Money doesn't grow on trees — but gold might. An international team of scientists has found a way to grow and harvest gold from crop plants.
Called phytomining, the technique of finding gold uses plants to extract particles of the precious metal from soil. Some plants have the natural ability to take up through their roots and concentrate metals such as nickel, cadmium and zinc in their leaves and shoots. For years, scientists have explored the use of such plants, dubbed hyperaccumulators, for pollution removal.
But there are no known gold hyperaccumulators, because gold doesn't easily dissolve in water so plants have no natural way of taking the particles in through their roots.
"Under certain chemical conditions, gold solubility can be forced," said Chris Anderson, an environmental geochemist and gold phytomining expert at Massey University in New Zealand.
Fifteen years ago, Anderson first showed it was possible to get mustard plants to suck up gold from chemically treated soil containing gold particles. [The Deepest Man-Made Gold Mines & Wells (Infographic)]

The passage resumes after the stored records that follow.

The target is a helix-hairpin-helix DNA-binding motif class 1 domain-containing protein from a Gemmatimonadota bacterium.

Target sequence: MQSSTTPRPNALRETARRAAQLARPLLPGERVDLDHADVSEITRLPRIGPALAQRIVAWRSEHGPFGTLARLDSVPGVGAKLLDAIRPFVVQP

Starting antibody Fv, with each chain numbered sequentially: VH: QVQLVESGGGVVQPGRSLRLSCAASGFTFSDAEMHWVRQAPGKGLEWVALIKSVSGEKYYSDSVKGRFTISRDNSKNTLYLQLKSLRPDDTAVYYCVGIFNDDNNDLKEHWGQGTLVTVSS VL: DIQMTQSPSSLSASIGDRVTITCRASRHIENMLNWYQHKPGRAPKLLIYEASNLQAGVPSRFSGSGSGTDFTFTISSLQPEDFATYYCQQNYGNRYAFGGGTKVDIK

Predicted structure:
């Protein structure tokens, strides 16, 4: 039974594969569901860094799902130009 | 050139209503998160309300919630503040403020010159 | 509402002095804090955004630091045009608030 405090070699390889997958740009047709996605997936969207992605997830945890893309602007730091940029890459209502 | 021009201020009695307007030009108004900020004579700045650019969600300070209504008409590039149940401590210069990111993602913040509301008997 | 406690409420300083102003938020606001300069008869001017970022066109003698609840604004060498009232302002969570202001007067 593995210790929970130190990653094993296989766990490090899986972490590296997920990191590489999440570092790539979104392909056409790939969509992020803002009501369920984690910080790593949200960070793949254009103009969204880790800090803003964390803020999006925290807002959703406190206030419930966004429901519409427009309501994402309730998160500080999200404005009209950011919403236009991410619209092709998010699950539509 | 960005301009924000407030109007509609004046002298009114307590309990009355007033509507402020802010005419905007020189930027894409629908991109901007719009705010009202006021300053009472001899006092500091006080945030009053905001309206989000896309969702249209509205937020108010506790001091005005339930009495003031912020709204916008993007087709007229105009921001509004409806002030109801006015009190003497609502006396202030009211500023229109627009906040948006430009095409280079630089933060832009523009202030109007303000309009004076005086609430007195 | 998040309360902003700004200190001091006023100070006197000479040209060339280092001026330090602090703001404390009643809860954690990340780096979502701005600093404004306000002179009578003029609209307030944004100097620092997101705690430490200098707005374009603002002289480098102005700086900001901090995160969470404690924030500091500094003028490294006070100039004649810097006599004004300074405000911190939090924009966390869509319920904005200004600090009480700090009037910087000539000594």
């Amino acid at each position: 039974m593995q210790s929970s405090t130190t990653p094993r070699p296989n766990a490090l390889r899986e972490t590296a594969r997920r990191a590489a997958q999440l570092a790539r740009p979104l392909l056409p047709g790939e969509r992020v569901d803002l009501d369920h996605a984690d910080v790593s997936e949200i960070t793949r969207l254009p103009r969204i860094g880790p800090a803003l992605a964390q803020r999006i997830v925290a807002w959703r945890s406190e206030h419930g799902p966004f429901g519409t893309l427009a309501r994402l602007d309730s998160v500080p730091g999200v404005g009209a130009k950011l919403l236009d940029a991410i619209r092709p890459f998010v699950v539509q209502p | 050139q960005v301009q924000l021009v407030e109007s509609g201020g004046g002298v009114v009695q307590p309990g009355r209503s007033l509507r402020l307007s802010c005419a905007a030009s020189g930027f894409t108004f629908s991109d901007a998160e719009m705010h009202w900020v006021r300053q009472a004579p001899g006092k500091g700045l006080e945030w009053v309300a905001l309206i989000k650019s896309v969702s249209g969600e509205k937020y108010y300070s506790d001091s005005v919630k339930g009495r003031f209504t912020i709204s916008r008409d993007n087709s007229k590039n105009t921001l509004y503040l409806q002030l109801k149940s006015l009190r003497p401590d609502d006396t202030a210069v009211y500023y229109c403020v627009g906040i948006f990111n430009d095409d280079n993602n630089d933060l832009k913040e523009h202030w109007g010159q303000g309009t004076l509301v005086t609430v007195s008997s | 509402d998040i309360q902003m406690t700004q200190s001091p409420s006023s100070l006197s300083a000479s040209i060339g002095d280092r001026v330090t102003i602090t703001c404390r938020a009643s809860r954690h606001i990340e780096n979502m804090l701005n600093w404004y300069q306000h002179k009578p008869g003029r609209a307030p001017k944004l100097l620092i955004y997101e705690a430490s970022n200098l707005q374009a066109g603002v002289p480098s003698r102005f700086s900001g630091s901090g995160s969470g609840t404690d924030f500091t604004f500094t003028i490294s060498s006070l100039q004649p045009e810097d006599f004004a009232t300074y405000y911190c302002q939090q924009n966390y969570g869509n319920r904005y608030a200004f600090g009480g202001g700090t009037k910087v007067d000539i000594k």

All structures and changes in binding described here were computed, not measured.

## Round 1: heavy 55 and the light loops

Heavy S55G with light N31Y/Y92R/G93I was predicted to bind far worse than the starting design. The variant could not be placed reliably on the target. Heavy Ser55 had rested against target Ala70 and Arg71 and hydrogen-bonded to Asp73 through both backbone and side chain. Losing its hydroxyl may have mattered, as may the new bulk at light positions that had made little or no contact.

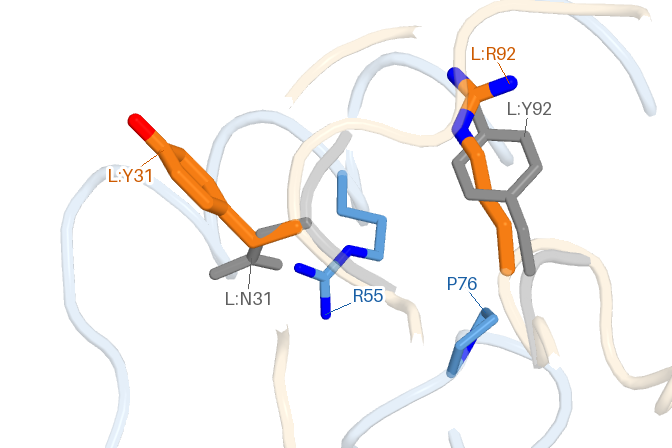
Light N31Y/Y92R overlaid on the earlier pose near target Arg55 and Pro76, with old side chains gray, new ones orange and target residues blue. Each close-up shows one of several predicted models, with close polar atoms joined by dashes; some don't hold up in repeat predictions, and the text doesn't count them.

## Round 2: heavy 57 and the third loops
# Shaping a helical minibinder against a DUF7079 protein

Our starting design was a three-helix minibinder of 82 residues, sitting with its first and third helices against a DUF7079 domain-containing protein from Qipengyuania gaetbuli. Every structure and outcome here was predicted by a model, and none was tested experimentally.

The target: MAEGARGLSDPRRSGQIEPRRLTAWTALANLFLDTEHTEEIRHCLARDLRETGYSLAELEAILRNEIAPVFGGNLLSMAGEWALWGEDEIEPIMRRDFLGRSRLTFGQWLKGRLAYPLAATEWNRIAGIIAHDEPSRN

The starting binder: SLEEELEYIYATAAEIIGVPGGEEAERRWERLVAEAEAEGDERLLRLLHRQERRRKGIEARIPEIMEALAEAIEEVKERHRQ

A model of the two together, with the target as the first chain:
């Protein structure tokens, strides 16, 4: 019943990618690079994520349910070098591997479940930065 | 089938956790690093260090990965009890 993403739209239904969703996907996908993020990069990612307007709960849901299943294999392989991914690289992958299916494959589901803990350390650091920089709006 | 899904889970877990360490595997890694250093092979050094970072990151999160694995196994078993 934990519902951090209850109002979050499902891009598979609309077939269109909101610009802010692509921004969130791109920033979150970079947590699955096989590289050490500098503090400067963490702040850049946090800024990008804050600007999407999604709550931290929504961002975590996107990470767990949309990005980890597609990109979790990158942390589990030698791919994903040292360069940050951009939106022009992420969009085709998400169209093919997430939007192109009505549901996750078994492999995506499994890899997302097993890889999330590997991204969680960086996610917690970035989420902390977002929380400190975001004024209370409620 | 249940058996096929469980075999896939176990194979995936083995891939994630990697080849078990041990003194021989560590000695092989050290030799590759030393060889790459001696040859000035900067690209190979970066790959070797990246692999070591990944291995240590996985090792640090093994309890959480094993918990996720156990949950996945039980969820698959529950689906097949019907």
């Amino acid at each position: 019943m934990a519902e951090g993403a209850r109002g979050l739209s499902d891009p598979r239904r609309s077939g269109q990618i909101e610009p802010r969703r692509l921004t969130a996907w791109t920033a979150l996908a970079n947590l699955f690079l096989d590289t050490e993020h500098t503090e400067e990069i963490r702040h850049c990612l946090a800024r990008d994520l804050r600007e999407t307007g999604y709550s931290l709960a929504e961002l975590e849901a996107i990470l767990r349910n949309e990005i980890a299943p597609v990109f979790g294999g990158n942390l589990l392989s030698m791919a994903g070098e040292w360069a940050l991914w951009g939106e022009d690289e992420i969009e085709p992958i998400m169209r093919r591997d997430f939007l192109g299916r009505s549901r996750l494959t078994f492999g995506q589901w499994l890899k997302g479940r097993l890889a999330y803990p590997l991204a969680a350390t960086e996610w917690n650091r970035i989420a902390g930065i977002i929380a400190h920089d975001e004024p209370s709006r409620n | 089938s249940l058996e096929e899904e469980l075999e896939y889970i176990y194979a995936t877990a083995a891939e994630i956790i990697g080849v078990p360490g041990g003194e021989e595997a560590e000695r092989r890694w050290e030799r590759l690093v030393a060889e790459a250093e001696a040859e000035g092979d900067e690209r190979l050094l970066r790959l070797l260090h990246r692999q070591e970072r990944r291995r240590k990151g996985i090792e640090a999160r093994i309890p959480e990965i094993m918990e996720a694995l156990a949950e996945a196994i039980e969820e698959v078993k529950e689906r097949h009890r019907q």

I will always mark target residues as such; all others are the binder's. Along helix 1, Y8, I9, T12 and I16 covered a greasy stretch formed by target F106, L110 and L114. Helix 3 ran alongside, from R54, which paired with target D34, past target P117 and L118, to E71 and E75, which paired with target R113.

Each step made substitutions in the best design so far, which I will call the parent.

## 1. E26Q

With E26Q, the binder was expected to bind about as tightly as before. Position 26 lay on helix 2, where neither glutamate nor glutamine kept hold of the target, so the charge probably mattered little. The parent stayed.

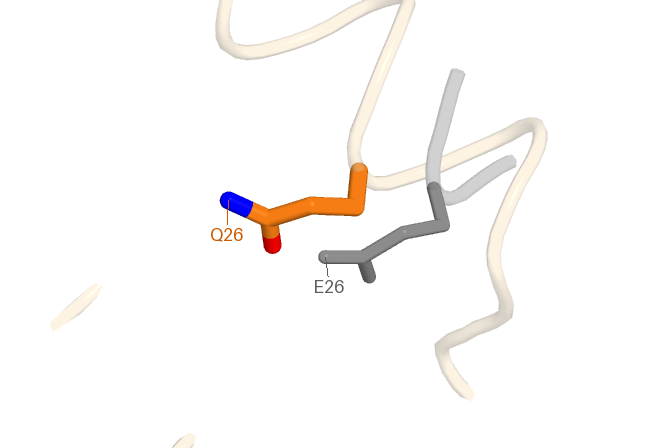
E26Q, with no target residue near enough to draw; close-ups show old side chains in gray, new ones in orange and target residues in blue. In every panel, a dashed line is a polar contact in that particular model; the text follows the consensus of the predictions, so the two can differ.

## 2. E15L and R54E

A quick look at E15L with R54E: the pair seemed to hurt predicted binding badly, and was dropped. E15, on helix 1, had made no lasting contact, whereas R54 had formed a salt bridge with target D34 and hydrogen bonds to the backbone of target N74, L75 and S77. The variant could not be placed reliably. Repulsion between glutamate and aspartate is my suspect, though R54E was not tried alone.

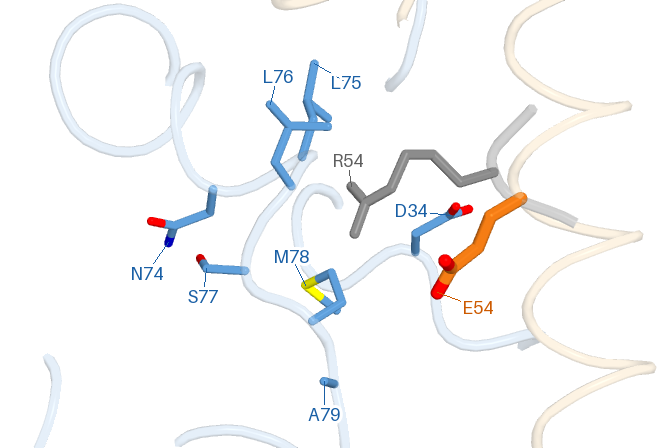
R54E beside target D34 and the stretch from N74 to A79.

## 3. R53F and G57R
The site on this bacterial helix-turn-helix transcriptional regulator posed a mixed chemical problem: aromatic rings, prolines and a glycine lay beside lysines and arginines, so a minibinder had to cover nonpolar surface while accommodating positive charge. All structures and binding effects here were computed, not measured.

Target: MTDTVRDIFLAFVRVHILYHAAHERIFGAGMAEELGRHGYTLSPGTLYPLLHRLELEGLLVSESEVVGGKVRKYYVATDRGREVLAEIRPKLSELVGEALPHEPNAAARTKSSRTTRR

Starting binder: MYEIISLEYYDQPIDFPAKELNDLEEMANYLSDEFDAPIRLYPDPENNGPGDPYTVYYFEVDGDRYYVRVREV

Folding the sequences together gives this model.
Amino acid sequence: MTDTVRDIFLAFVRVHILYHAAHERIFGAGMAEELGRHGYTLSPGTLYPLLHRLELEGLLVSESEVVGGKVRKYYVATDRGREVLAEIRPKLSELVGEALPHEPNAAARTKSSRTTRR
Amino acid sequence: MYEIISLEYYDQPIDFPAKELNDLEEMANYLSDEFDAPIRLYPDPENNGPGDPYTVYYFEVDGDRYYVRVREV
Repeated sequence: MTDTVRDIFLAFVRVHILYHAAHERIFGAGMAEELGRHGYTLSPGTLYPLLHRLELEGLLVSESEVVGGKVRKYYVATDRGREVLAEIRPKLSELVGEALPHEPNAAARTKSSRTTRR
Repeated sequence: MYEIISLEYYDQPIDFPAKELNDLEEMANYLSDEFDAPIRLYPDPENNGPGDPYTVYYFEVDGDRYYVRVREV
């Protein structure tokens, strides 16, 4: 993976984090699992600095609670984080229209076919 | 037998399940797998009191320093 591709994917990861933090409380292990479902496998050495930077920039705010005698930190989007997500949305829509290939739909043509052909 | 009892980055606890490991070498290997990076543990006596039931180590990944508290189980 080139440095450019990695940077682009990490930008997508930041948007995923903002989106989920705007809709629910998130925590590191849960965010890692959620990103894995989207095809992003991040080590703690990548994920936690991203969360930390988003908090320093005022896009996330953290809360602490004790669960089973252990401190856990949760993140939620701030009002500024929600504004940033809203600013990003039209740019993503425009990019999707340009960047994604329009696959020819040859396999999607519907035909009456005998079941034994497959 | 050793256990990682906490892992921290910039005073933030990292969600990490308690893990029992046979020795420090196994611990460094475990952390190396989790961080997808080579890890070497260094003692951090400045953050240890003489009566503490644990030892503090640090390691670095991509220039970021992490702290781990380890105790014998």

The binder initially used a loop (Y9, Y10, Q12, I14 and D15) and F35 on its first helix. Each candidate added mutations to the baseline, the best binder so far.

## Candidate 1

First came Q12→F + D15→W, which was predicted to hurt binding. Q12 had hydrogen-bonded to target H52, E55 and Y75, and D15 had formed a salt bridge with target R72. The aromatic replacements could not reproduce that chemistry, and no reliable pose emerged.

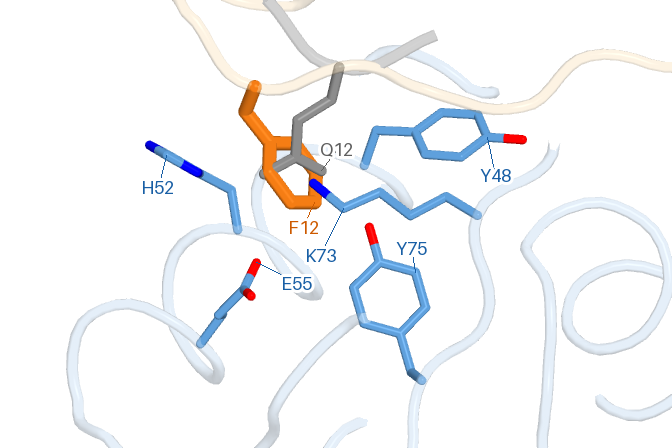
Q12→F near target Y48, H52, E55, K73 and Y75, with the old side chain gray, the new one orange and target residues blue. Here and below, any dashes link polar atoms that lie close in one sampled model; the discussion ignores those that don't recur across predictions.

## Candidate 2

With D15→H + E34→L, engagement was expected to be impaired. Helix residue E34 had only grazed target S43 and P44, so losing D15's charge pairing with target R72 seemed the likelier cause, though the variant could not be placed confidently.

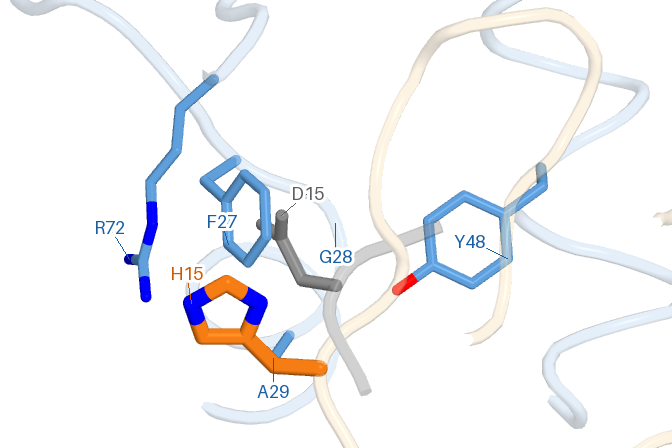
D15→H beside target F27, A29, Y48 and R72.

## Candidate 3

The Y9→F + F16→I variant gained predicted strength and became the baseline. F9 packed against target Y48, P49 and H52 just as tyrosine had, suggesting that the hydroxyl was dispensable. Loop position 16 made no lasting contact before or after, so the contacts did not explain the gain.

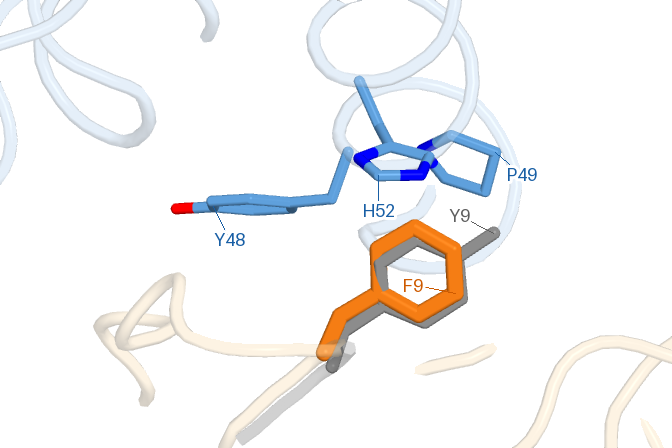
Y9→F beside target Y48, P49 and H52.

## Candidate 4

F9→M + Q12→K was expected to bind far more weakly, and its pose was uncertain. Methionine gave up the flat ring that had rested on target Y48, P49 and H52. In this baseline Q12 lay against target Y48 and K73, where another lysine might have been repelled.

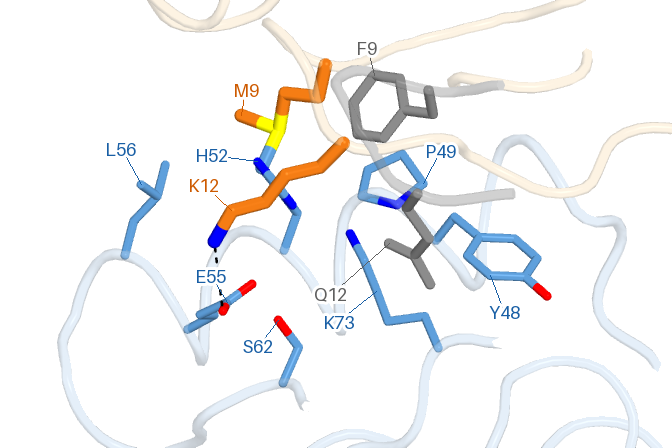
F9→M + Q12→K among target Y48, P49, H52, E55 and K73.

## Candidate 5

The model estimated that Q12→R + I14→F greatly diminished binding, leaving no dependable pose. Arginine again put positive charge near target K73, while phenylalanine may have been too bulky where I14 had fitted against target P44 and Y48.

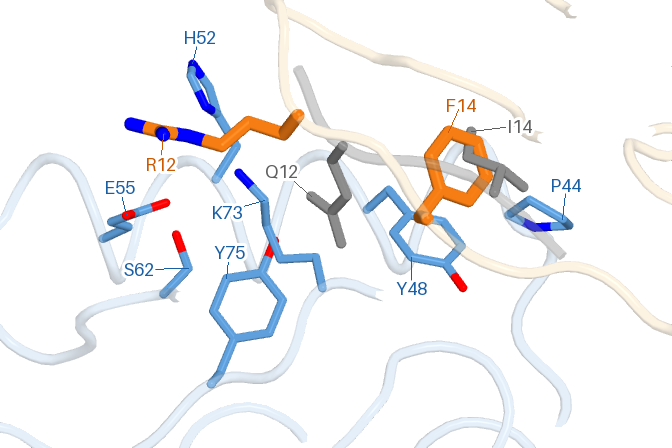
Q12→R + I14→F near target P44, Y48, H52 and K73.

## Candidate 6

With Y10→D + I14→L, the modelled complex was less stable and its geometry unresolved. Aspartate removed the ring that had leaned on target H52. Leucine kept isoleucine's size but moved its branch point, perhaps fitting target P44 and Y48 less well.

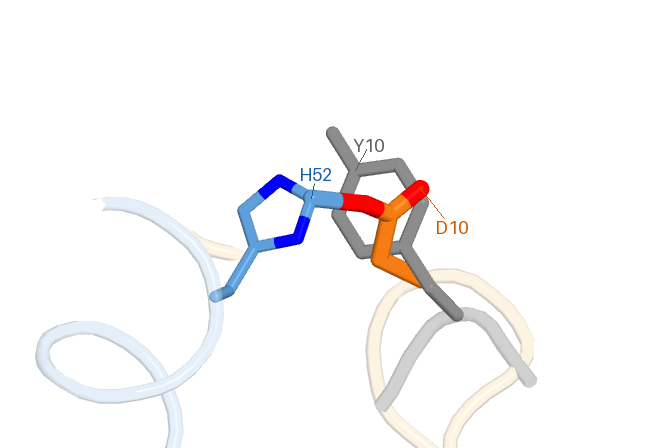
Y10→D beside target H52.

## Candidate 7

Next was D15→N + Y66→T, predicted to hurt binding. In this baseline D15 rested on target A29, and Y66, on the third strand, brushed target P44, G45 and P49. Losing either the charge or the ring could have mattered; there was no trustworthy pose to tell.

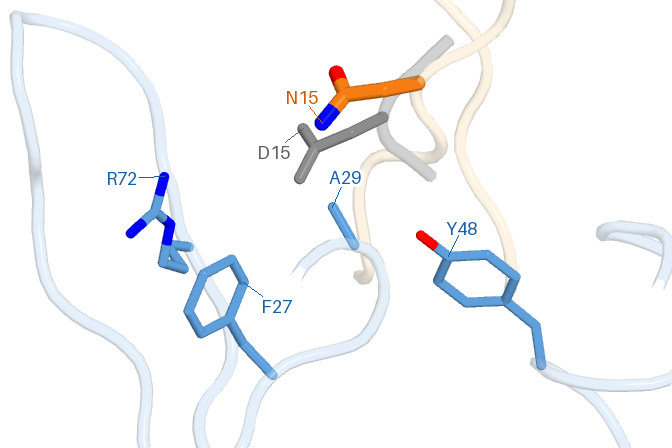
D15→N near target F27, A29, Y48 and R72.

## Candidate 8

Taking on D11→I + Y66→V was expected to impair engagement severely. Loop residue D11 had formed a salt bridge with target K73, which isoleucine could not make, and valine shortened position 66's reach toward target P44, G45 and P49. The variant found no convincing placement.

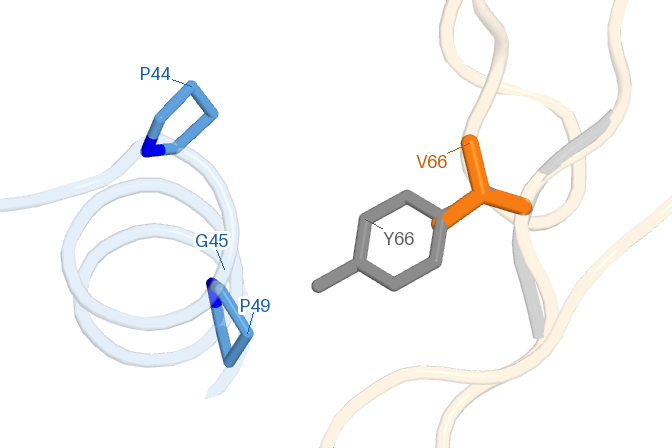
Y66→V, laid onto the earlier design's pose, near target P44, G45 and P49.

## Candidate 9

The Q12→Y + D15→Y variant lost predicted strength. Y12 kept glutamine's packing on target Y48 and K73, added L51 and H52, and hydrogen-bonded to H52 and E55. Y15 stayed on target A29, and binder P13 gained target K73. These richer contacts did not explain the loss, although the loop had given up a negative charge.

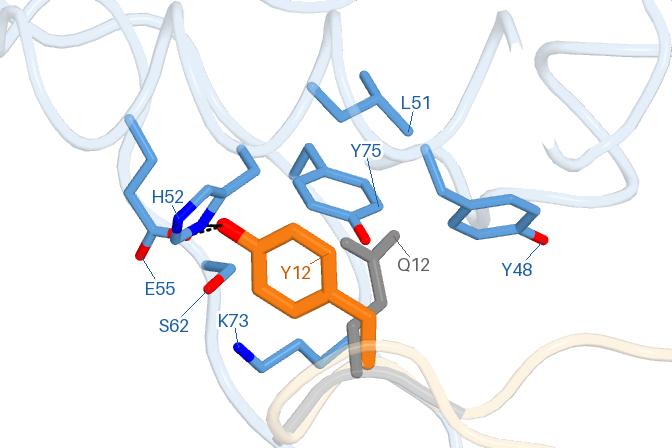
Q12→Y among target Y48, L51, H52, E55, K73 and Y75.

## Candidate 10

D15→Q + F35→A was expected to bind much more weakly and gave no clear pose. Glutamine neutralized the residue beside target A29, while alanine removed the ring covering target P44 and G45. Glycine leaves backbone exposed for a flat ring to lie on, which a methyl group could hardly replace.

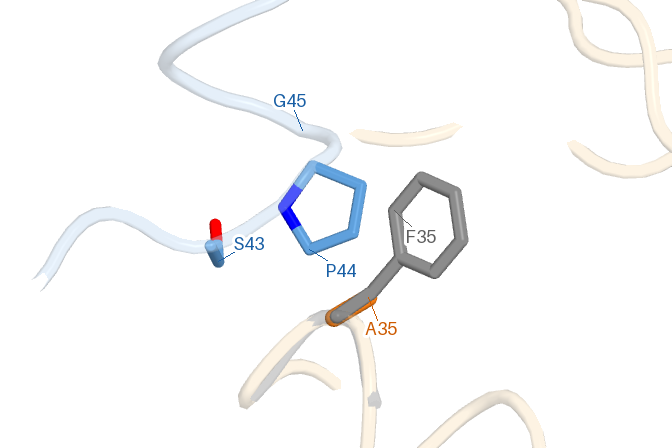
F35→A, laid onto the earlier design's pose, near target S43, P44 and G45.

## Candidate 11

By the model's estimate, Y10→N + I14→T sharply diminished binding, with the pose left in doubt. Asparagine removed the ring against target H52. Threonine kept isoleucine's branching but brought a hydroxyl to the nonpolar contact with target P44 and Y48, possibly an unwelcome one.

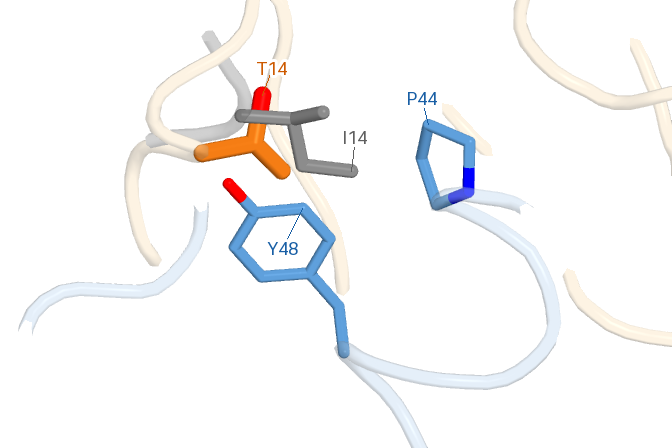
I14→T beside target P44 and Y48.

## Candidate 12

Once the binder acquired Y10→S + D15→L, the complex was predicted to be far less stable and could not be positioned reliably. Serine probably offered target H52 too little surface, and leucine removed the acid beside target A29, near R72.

The technology works something like this: Find a fast-growing plant with a lot of aboveground leafy mass, such as mustard, sunflowers or tobacco. Plant the crop on soil that contains gold. The waste piles or tailings surrounding old gold mines are a good place to look. Conventional mining can't remove 100 percent of the gold from surrounding minerals so some gets wasted. Once the crops reach their full height, treat the soil with a chemical that makes gold soluble. When the plant transpires, pulling water up and out through tiny pores on its leaves, it will take up the gold water from the soil and accumulate it in its biomass. Then harvest.
Getting the gold into plants is the easy part. Getting the gold out has proved more difficult, Anderson explained.
"Gold behaves differently in plant material," Anderson told LiveScience. If the plants are burned, some of the gold will stay attached to the ash, but some will disappear. Processing the ash poses difficulties, too, and requires the use of huge amounts of strong acids, which can be dangerous to transport.
The gold found in plants are nanoparticles, so there may be great potential for the chemical industry, which uses gold nanoparticles as catalysts for chemical reactions, Anderson said.
Gold phytomining won't ever take the place of traditional gold mining, Anderson said. "The value of it is in the remediation of polluted mine sites," he added.
The chemicals involved in making gold soluble also induce the plants to take up other soil contaminants such as mercury, arsenic and copper — common pollutants found in mine waste that can pose a risk to humans and the environment.
"If we can generate revenue by cropping gold while remediating the soil, then that is a good outcome," said Anderson, who is currently working with researchers in Indonesia to develop a sustainable system for small-scale artisanal gold miners to use the technique to reduce the mercury pollution from their operations.
However, some scientists say the environmental risks associated with growing gold itself may be too high. Cyanide and thiocyanate, the same hazardous chemicals used by mining companies to get gold to leach out of rock, must be used to dissolve gold particles in soil water.
"The process itself could create environmental problems," said J. Scott Angle, an agronomist at the University of Georgia.